:: Data for processing ::

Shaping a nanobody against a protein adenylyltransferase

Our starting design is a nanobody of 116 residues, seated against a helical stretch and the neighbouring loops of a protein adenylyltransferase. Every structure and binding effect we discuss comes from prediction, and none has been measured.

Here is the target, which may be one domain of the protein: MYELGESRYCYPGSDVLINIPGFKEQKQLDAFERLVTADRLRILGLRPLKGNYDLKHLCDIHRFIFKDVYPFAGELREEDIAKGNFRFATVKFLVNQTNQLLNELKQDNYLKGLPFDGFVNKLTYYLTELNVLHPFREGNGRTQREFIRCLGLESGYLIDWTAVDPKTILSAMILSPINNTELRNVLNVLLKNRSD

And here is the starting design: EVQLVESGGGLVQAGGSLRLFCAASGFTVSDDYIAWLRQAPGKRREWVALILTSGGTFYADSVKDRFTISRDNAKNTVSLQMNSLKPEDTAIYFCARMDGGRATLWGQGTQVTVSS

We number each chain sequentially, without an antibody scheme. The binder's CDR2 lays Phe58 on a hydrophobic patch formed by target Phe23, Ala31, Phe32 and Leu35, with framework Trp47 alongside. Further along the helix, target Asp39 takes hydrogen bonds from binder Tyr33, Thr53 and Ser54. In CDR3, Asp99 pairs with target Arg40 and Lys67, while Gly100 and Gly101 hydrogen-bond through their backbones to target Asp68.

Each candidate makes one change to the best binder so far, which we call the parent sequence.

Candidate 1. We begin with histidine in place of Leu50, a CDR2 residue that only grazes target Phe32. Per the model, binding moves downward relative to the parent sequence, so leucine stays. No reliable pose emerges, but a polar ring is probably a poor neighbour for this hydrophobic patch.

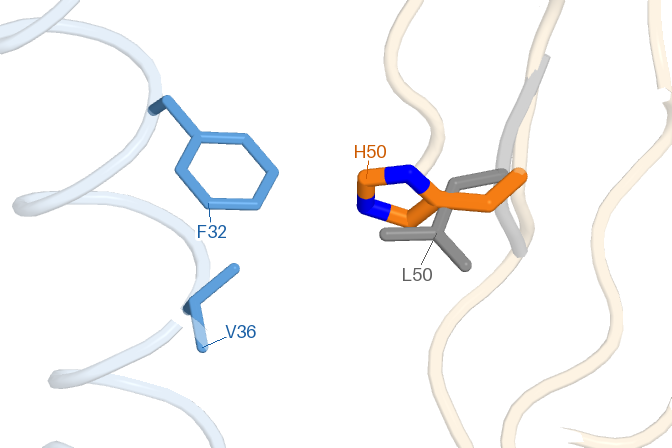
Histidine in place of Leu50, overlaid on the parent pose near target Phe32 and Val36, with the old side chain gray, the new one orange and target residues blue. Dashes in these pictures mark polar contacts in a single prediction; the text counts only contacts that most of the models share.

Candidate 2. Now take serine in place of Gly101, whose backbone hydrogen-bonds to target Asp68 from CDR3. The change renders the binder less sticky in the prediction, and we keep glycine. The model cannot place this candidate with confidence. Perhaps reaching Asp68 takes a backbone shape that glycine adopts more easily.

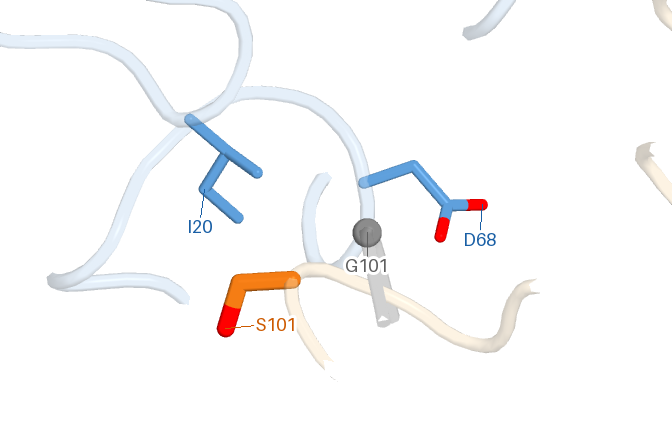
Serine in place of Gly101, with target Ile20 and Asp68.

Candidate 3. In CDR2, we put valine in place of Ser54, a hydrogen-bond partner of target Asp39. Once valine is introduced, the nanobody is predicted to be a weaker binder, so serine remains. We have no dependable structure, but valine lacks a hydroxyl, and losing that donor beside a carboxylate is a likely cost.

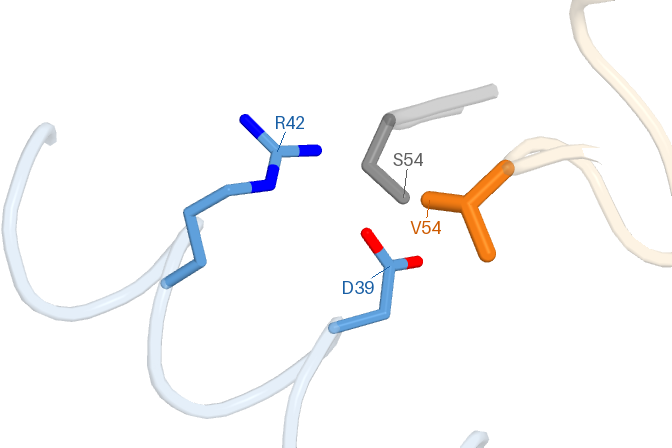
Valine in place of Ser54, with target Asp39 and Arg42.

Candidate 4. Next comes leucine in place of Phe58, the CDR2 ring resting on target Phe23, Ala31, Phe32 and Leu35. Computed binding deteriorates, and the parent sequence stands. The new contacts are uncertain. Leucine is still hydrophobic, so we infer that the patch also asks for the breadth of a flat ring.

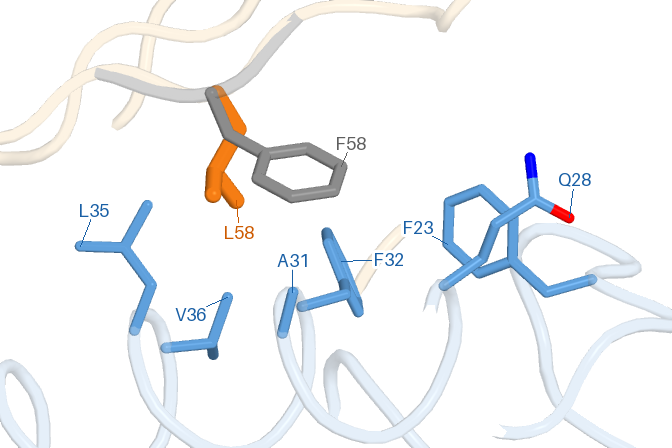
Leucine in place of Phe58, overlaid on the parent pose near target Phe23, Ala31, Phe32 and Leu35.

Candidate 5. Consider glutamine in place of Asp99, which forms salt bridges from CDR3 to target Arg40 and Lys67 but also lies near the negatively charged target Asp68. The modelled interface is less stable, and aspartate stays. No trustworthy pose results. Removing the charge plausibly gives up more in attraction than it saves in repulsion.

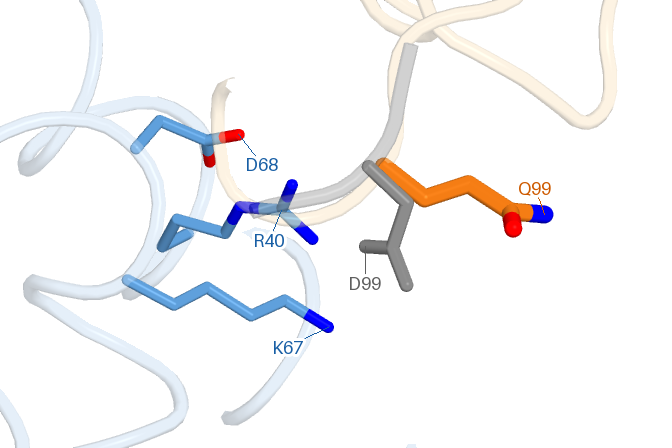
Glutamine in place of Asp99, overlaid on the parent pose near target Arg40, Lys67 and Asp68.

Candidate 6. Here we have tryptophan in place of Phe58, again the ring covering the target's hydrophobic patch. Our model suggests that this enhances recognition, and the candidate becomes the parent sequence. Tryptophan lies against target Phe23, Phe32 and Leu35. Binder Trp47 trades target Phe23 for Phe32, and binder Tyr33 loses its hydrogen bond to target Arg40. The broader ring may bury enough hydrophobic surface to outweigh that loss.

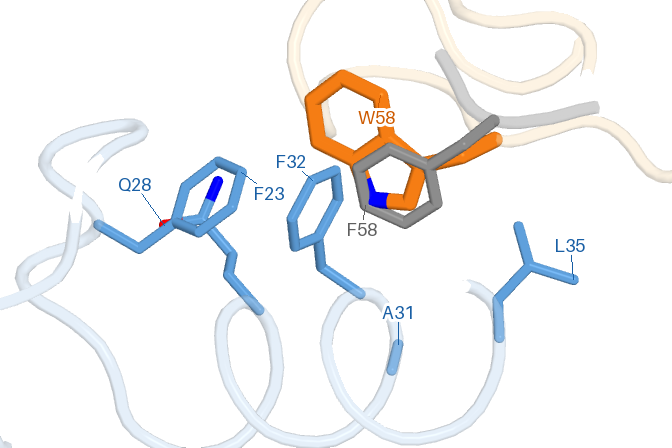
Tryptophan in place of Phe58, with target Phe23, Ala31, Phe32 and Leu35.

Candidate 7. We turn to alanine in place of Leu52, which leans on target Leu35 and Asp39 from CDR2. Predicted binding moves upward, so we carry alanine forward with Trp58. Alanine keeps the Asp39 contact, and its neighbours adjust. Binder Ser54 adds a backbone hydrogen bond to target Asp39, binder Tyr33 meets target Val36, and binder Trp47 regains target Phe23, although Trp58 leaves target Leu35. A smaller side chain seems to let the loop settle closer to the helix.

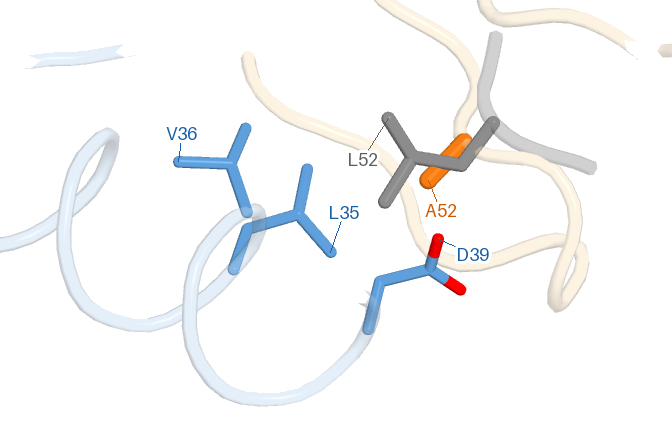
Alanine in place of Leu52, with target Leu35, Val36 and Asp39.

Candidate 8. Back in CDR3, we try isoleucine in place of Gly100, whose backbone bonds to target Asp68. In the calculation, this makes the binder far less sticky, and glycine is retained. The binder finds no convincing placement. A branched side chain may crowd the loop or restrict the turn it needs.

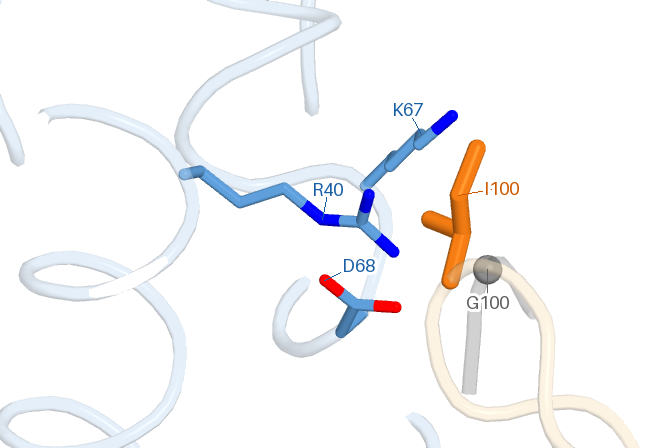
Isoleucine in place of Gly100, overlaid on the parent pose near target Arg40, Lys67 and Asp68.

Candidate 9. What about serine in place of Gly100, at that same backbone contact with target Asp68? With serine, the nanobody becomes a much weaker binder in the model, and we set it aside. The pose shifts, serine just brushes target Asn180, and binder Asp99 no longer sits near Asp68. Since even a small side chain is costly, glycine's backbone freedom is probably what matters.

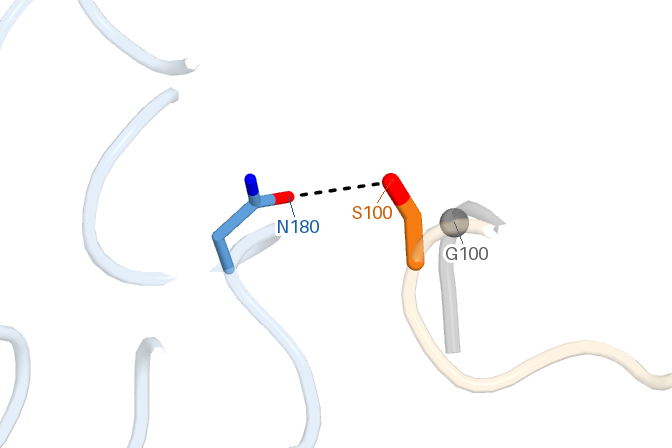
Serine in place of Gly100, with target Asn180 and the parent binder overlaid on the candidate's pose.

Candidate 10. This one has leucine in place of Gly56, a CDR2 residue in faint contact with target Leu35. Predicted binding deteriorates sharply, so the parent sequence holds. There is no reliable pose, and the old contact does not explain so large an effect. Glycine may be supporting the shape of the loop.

:::

→ **What you are asked to do**
After locating the line containing "Histidine in place of Leu50, overlaid" in the entries above, return it and every line after it exactly, ending at the line containing "Candidate 4. Next", without pictures.

→ **Result**
Histidine in place of Leu50, overlaid on the parent pose near target Phe32 and Val36, with the old side chain gray, the new one orange and target residues blue. Dashes in these pictures mark polar contacts in a single prediction; the text counts only contacts that most of the models share.

Candidate 2. Now take serine in place of Gly101, whose backbone hydrogen-bonds to target Asp68 from CDR3. The change renders the binder less sticky in the prediction, and we keep glycine. The model cannot place this candidate with confidence. Perhaps reaching Asp68 takes a backbone shape that glycine adopts more easily.

Serine in place of Gly101, with target Ile20 and Asp68.

Candidate 3. In CDR2, we put valine in place of Ser54, a hydrogen-bond partner of target Asp39. Once valine is introduced, the nanobody is predicted to be a weaker binder, so serine remains. We have no dependable structure, but valine lacks a hydroxyl, and losing that donor beside a carboxylate is a likely cost.

Valine in place of Ser54, with target Asp39 and Arg42.

Candidate 4. Next comes leucine in place of Phe58, the CDR2 ring resting on target Phe23, Ala31, Phe32 and Leu35. Computed binding deteriorates, and the parent sequence stands. The new contacts are uncertain. Leucine is still hydrophobic, so we infer that the patch also asks for the breadth of a flat ring.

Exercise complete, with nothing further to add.